14. Patient Counseling Points
- Explain that warts often resolve spontaneously within 1–2 years but may require treatment if bothersome or spreading.
- Advise adherence to treatment, as many therapies require consistent application for several weeks.
- Emphasise preventive measures, such as avoiding barefoot walking in communal areas and sharing personal items.
- Reassure patients that recurrence is common, but persistence with treatment is often successful.
15. Special Populations
- In Children: Use milder treatments like low-concentration salicylic acid; cryotherapy may be distressing for younger children.
- In Immunocompromised Patients: Warts may be more resistant to treatment; consider advanced therapies like immunotherapy.
- In Pregnant Women: Avoid systemic treatments; opt for topical salicylic acid or cryotherapy.
16. Prevention
- Avoid direct contact with warts, including one’s own.
- Do not share towels, socks, or shoes with others.
- Use protective footwear in communal showers, gyms, or pools.

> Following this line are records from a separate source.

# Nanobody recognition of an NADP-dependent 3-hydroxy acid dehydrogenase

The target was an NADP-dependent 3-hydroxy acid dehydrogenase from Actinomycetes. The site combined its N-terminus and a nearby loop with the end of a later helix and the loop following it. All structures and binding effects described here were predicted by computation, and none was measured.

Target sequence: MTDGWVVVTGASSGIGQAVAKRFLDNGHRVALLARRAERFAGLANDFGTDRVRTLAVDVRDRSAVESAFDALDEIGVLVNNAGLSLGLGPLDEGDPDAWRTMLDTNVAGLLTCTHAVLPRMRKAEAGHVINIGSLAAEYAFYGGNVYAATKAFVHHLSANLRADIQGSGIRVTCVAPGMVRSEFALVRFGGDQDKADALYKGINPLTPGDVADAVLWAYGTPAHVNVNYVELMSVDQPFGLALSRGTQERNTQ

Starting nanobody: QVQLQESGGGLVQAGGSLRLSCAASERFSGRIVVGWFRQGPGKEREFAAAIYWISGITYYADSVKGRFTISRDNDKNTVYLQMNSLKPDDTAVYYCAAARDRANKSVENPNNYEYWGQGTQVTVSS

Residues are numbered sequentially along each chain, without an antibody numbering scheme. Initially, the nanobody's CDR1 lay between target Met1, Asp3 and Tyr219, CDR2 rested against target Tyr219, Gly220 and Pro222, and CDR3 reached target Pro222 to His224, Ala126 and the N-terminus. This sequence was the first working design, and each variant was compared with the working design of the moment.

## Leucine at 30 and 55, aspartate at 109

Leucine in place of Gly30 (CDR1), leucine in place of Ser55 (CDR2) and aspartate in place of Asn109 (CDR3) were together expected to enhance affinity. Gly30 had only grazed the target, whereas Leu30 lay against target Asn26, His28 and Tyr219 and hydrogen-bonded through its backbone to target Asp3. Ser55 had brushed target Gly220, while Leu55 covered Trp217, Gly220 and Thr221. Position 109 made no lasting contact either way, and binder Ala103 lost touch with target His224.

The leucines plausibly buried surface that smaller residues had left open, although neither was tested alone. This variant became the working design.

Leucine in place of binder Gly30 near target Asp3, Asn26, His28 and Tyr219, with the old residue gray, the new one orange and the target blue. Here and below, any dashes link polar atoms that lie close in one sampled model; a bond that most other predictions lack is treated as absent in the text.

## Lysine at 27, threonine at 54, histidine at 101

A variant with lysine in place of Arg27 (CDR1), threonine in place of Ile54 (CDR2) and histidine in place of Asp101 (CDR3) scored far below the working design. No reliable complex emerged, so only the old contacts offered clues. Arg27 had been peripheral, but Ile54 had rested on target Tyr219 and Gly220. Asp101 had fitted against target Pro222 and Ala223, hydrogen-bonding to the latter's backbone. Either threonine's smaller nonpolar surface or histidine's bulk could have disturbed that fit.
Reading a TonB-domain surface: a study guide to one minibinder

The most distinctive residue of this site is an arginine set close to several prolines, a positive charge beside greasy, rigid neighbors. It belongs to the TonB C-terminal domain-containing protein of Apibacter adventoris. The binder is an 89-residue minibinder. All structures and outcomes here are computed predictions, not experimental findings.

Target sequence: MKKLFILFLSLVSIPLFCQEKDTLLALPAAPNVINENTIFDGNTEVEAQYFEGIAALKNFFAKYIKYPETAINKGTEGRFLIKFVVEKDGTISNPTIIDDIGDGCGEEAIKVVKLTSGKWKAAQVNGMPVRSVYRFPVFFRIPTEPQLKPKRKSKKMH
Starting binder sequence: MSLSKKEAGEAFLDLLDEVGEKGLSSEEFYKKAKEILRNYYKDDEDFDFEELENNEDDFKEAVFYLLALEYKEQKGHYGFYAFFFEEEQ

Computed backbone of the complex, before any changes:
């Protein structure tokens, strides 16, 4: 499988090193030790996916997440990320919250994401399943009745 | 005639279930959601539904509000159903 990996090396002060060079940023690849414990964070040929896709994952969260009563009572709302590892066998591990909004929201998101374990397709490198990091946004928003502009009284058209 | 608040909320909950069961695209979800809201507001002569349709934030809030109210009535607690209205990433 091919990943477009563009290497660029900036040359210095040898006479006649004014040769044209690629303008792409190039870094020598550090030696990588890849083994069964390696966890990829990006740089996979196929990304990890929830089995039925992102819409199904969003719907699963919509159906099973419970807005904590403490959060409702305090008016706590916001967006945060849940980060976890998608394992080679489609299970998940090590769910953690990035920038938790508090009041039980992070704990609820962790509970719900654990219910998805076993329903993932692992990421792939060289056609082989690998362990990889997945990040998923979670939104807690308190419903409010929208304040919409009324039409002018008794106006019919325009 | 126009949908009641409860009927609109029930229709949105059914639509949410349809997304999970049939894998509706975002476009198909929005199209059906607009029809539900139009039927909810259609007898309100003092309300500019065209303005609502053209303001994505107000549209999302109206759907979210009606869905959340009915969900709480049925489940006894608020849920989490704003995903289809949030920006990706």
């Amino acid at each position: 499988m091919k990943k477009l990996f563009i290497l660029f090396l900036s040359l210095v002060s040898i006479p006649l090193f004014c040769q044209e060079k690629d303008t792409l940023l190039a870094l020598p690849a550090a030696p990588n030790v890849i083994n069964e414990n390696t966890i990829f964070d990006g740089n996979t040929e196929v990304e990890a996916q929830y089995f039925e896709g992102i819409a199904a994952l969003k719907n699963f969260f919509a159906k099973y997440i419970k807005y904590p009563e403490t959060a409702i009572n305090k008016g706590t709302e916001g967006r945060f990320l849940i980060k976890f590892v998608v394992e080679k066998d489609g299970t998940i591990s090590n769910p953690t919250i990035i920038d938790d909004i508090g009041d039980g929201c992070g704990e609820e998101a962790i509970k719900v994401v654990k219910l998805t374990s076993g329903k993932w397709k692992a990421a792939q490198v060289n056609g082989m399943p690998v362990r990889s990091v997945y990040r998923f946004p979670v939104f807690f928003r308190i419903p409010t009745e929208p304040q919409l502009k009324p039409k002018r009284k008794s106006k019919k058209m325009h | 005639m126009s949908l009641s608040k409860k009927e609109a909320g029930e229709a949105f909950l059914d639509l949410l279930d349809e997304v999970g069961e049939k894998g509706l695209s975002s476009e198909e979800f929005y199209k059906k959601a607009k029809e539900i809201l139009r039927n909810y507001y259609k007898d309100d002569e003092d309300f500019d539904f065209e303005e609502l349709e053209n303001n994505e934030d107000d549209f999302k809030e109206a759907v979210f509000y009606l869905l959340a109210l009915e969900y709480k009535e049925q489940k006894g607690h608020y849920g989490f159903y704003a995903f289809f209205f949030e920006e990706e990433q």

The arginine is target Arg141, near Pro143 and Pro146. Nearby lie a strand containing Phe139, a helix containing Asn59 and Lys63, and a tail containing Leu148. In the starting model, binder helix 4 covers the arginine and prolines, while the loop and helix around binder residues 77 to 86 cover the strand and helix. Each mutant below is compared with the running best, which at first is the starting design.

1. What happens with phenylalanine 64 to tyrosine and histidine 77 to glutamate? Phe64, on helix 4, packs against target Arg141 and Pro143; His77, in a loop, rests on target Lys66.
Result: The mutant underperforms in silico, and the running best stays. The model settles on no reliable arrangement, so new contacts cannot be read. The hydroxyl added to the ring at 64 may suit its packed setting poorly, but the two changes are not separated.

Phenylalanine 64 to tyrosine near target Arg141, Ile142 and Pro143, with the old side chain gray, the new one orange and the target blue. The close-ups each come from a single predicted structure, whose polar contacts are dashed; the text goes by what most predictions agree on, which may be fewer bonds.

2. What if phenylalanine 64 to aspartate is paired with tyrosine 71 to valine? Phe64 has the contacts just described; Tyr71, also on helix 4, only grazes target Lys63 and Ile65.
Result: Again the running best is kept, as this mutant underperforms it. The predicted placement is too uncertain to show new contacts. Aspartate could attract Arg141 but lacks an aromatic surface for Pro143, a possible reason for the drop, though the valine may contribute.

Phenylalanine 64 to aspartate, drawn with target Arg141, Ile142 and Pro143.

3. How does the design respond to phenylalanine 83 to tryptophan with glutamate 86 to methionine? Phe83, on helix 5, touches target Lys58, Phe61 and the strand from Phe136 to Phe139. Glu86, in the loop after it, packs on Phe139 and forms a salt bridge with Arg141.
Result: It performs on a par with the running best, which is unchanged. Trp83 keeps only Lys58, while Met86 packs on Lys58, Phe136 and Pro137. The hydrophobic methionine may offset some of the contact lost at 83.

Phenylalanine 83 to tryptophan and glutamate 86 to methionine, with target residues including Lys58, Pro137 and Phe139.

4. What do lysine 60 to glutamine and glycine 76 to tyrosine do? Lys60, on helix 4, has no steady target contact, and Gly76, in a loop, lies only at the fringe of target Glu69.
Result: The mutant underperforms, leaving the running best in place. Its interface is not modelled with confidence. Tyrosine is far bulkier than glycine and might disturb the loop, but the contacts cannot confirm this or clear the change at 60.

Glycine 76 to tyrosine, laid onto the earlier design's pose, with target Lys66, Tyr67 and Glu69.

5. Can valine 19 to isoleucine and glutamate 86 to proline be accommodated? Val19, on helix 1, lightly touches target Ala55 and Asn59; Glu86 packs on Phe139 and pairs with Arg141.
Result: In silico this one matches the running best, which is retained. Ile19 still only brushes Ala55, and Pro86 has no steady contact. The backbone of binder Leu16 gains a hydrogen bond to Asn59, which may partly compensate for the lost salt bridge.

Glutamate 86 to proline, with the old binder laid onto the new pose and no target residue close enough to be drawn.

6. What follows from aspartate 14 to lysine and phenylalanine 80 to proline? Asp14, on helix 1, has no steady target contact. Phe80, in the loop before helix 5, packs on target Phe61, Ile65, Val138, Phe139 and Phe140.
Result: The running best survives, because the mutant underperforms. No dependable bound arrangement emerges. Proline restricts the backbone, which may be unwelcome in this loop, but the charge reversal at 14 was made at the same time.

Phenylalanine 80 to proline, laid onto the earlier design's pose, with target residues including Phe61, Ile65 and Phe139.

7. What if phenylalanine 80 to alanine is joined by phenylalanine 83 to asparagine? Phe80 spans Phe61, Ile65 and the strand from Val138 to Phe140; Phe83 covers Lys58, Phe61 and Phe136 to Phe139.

- Maintain good skin hygiene and moisturisation to prevent cracks and abrasions.
17. FAQs
- What causes warts and verrucas?
Answer: They are caused by infection with human papillomavirus (HPV). - Are warts contagious?
Answer: Yes, they can spread through direct contact or contaminated surfaces. - How are verrucas different from warts?
Answer: Verrucas are warts on the soles of the feet that often grow inward due to pressure. - Do warts go away on their own?
Answer: Yes, most warts resolve spontaneously within 1–2 years. - What is the best treatment for verrucas?
Answer: Salicylic acid or cryotherapy are effective first-line options. - Can warts return after treatment?
Answer: Yes, recurrence is common, especially if the virus persists. - Are there home remedies for warts?
Answer: Duct tape occlusion therapy is a popular but unproven method. - How can I prevent spreading warts?
Answer: Avoid scratching or picking, and cover warts with a plaster. - Can warts be painful?
Answer: Verrucas can cause pain, particularly on weight-bearing areas. - When should I see a doctor for warts?
Answer: If warts are painful, spreading, or resistant to home treatments. - Are over-the-counter treatments effective?
Answer: Yes, salicylic acid and cryotherapy kits are effective for most cases. - Can children use cryotherapy?
Answer: Yes, but professional application is often better tolerated. - What is the role of the immune system in warts?
Answer: A strong immune response can help clear warts naturally. - Are there vaccines for warts?
Answer: The HPV vaccine prevents certain types of HPV but not all strains causing warts. - Can warts become cancerous?
Answer: Rarely, some HPV strains are associated with skin or mucosal cancers, but common warts are usually benign.